Thursday, March 27, 2008

Axing lyrical

It had been a decade since I'd last wielded an axe. I feared I may have lost my touch.

When last it happened, I was (as Mr B put it) the mad woman living at the bottom of the garden. Someone else's garden. It was not a peaceful time, but I learnt many things -- how to tune a video (a redundant skill now, but one which has proved extensible), how to sleep in an empty house, how to wire a plug and change a lightbulb, how not to sleep with taxi drivers, how to live off Spar lager and Bombay Mix, how to find out who your friends are, how to run round empty hillsides at night, how to Save as Draft when you are pissed and send it in the morning (I learnt that one the hard way).

But most of all, and largely from necessity, I learnt how to chop wood. I was staying in a cottage with a wood burning stove, and it was freezing. I found out where to buy wood from, (the previously-blogged and still glorious Bagley Wood Sawmill) and pitched up there to load up Cherry the 2cv with the necessaries. 'It'll need chopping up,' said the woodsman, possibly recognising that I didn't know a combustible item from a hole in the ground. 'Yes, of course, thanks very much!' I said, and drove off at not-very-great speed.

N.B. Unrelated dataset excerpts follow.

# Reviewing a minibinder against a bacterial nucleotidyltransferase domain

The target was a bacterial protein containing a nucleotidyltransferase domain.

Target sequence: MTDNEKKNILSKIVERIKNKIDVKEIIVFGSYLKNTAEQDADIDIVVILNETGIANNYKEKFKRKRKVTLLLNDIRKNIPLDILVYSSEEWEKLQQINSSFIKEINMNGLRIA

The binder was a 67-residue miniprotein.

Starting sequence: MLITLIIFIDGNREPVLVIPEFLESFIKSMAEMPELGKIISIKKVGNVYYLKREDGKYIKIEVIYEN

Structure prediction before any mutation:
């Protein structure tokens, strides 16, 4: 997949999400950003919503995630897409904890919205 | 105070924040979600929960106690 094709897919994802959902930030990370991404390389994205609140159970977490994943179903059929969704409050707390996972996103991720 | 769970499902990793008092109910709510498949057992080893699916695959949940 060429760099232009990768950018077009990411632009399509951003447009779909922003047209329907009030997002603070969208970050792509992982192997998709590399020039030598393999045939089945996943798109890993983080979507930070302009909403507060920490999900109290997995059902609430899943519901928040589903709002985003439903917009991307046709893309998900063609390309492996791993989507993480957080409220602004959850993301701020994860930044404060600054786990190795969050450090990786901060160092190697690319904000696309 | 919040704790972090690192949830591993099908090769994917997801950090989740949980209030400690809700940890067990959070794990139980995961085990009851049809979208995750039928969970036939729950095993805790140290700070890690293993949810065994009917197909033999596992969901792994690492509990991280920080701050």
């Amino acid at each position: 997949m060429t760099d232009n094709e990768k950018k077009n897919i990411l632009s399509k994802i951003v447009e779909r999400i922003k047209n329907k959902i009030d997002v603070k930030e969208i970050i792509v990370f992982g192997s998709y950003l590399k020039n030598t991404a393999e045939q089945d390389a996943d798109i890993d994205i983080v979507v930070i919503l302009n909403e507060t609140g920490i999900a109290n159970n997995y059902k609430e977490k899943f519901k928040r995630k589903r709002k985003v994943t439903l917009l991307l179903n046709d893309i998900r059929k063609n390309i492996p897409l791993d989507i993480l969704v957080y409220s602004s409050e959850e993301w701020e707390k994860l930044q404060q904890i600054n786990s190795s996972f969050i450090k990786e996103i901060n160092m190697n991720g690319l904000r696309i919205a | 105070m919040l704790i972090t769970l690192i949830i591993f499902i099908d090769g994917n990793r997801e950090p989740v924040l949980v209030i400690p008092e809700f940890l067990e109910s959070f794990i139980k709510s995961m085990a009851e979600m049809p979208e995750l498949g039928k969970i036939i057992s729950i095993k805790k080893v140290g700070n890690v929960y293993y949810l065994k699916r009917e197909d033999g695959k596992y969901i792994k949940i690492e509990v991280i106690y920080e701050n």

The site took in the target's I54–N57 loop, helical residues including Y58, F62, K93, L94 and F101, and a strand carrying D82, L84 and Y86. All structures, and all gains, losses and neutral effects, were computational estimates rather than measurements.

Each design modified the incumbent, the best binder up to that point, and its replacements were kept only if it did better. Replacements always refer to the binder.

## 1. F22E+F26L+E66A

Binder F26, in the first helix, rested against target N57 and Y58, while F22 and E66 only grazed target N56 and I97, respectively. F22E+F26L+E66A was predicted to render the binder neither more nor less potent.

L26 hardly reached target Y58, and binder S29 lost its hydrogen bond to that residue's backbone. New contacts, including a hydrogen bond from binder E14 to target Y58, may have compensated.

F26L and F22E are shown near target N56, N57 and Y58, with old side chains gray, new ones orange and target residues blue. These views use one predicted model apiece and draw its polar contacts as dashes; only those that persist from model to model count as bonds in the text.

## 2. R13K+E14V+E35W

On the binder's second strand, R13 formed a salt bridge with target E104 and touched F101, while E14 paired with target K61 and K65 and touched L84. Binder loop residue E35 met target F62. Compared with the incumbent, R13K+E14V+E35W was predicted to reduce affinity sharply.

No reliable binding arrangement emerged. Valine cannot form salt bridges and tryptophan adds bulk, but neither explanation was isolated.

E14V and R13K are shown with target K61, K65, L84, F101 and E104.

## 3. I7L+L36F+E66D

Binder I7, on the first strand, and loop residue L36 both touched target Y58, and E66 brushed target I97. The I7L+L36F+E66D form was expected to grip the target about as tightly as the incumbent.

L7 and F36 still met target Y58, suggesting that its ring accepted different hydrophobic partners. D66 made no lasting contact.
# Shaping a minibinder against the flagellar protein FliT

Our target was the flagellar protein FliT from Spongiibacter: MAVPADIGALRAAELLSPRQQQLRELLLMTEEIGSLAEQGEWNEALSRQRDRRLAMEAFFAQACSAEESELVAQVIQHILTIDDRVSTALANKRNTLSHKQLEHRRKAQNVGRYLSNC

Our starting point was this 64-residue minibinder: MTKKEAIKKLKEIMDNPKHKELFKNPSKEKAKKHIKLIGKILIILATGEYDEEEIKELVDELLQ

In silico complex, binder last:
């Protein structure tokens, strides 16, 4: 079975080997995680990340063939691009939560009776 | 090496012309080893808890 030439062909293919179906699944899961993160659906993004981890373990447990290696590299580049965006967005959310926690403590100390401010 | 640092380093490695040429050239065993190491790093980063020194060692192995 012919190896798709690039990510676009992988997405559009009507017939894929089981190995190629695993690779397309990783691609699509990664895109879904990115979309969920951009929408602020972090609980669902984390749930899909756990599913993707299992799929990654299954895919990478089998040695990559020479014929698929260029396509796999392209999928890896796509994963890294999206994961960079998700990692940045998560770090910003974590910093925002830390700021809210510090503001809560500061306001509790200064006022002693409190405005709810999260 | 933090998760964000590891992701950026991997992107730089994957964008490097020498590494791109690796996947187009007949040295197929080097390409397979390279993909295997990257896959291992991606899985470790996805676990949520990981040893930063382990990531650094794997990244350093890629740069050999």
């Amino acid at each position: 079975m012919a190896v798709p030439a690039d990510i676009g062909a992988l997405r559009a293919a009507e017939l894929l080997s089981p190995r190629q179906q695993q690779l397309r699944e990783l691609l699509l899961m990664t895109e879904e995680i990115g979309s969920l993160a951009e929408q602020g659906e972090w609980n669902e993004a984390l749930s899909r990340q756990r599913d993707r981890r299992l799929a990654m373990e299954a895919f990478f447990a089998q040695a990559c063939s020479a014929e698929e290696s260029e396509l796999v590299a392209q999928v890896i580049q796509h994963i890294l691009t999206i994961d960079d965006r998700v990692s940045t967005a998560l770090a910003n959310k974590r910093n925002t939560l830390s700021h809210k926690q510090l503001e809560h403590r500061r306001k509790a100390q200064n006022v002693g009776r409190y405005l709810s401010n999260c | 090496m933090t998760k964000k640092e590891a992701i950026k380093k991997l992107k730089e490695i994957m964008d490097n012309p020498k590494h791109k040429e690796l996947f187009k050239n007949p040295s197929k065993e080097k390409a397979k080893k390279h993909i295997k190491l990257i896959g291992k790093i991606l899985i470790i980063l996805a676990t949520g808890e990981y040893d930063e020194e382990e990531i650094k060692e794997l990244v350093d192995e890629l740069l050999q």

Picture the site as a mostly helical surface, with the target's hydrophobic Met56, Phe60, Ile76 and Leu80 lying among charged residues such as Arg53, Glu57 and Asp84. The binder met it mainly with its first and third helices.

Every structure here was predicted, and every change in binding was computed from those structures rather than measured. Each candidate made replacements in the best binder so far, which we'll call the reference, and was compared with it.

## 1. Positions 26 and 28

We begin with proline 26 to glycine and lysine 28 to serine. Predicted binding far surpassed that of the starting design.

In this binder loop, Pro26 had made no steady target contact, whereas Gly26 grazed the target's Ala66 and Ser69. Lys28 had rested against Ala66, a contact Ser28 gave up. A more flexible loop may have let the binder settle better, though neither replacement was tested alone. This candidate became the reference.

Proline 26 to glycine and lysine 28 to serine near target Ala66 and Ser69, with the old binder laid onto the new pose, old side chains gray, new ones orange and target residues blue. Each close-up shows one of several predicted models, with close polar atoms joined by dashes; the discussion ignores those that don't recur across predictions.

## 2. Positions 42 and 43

Next I had to source something with which to chop. My landlady at the time was generous beyond the call of duty in many ways, and offered to purchase it for the property, so cost was not an issue. I didn't really know what I was doing (generally as well as specifically) and I ended up buying an industrial-quality splitting axe from a local tool hire centre.

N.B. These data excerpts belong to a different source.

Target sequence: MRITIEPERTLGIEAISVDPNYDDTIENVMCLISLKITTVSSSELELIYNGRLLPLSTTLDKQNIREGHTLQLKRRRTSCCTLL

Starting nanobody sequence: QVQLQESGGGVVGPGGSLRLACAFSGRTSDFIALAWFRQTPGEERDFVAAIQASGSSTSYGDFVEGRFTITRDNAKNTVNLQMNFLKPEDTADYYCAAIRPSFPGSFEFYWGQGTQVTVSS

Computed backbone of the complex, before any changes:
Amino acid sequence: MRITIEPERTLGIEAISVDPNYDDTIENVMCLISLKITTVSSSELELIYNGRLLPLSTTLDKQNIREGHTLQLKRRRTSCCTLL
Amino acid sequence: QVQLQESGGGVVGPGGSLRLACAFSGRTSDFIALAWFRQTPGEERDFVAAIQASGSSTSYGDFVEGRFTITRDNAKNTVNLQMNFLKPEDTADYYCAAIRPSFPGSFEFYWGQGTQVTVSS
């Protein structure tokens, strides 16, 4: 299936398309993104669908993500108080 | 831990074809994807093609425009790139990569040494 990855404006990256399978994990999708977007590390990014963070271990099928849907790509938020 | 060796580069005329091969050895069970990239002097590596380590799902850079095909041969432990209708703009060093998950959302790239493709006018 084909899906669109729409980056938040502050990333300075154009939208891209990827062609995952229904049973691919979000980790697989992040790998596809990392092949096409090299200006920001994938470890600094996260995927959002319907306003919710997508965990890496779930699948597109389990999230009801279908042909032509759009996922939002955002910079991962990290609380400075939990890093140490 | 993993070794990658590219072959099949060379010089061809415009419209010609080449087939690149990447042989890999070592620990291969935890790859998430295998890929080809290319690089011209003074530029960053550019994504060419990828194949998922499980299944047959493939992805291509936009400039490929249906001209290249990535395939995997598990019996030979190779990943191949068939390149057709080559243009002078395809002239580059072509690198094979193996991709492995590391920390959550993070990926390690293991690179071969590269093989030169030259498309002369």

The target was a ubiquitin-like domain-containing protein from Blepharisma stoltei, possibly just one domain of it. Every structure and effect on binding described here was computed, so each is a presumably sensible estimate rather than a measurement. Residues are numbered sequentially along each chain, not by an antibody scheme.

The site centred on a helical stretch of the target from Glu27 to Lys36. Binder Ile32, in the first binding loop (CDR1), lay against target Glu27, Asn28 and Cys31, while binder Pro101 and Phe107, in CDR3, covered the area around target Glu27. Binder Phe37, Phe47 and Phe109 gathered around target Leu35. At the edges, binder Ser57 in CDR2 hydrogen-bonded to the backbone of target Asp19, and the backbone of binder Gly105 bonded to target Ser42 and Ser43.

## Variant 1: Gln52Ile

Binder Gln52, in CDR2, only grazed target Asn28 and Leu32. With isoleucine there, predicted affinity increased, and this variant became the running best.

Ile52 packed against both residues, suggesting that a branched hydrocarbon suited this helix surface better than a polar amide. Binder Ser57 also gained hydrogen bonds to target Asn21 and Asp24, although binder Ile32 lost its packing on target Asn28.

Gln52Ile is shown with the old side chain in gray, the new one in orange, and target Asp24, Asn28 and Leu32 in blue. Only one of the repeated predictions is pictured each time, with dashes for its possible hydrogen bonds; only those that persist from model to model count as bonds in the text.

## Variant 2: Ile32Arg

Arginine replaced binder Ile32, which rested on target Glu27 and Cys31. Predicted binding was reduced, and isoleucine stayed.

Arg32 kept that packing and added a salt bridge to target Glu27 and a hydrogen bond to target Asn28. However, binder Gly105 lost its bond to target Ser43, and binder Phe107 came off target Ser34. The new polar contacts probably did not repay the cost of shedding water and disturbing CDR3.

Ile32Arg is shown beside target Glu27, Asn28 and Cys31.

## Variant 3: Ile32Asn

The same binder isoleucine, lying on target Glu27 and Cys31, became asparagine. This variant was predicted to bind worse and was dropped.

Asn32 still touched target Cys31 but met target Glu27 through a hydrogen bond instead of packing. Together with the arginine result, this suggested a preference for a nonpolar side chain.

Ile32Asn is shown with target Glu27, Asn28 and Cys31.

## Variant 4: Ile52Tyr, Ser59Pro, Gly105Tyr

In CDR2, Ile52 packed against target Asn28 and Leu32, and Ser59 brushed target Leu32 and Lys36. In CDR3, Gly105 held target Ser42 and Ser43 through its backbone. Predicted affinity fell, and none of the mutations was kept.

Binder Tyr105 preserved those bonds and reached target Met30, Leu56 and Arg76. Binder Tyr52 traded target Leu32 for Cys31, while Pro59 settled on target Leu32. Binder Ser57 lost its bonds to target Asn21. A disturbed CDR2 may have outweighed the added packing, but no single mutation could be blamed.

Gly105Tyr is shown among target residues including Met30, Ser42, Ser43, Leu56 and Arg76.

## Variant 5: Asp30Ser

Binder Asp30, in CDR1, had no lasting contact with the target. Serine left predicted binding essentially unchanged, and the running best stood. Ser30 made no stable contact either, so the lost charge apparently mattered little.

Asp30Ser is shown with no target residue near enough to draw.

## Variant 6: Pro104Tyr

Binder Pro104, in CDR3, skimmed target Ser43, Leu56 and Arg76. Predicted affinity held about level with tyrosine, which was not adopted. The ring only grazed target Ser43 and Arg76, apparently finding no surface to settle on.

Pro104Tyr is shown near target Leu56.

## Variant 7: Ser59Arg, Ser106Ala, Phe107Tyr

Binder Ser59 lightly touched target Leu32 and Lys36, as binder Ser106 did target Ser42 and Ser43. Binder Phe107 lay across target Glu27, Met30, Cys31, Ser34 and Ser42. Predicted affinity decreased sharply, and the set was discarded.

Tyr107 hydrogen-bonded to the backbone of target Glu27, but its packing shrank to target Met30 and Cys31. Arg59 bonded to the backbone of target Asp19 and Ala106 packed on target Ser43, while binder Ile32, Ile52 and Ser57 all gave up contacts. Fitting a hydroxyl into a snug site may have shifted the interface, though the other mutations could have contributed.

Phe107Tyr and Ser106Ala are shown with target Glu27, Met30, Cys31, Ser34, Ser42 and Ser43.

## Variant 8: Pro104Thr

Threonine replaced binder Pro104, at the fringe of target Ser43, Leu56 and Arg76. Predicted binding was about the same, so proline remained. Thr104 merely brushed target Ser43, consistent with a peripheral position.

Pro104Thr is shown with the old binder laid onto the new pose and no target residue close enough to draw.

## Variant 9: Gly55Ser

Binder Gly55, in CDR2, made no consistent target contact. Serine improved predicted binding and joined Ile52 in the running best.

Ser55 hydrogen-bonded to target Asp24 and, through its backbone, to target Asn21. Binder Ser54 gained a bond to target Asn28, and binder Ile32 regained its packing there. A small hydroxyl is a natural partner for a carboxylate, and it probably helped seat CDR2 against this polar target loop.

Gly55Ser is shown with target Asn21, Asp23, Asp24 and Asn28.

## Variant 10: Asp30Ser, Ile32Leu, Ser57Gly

This was possibly my first 'it's all about having the right tools' experience. The damn thing weighed a ton though, and initially I didn't have a clue what to do with it. I swung it dangerously around a few times, missed things, burst into tears and called my mum. One of the things I didn't know about her until then was that she knows what to do with an axe. She talked me through it over the phone, and I pulled myself together and went outside for another go.

I can still remember the feeling when the first log split. It took a while to properly get the hang of it, but I persevered, and over a few weeks I gradually worked out how to use the weight of the axe (that was a beautiful axe), lift and slide, keep knees soft, jump backwards to avoid crushed toes. I chopped in my US Army surplus combats and my fingerless gloves. I played loud Ani DiFranco out of the window as I was doing it. I chopped at night, when I'd been drinking and I shouldn't have been anywhere near sharp objects. I felt like Sarah Connor.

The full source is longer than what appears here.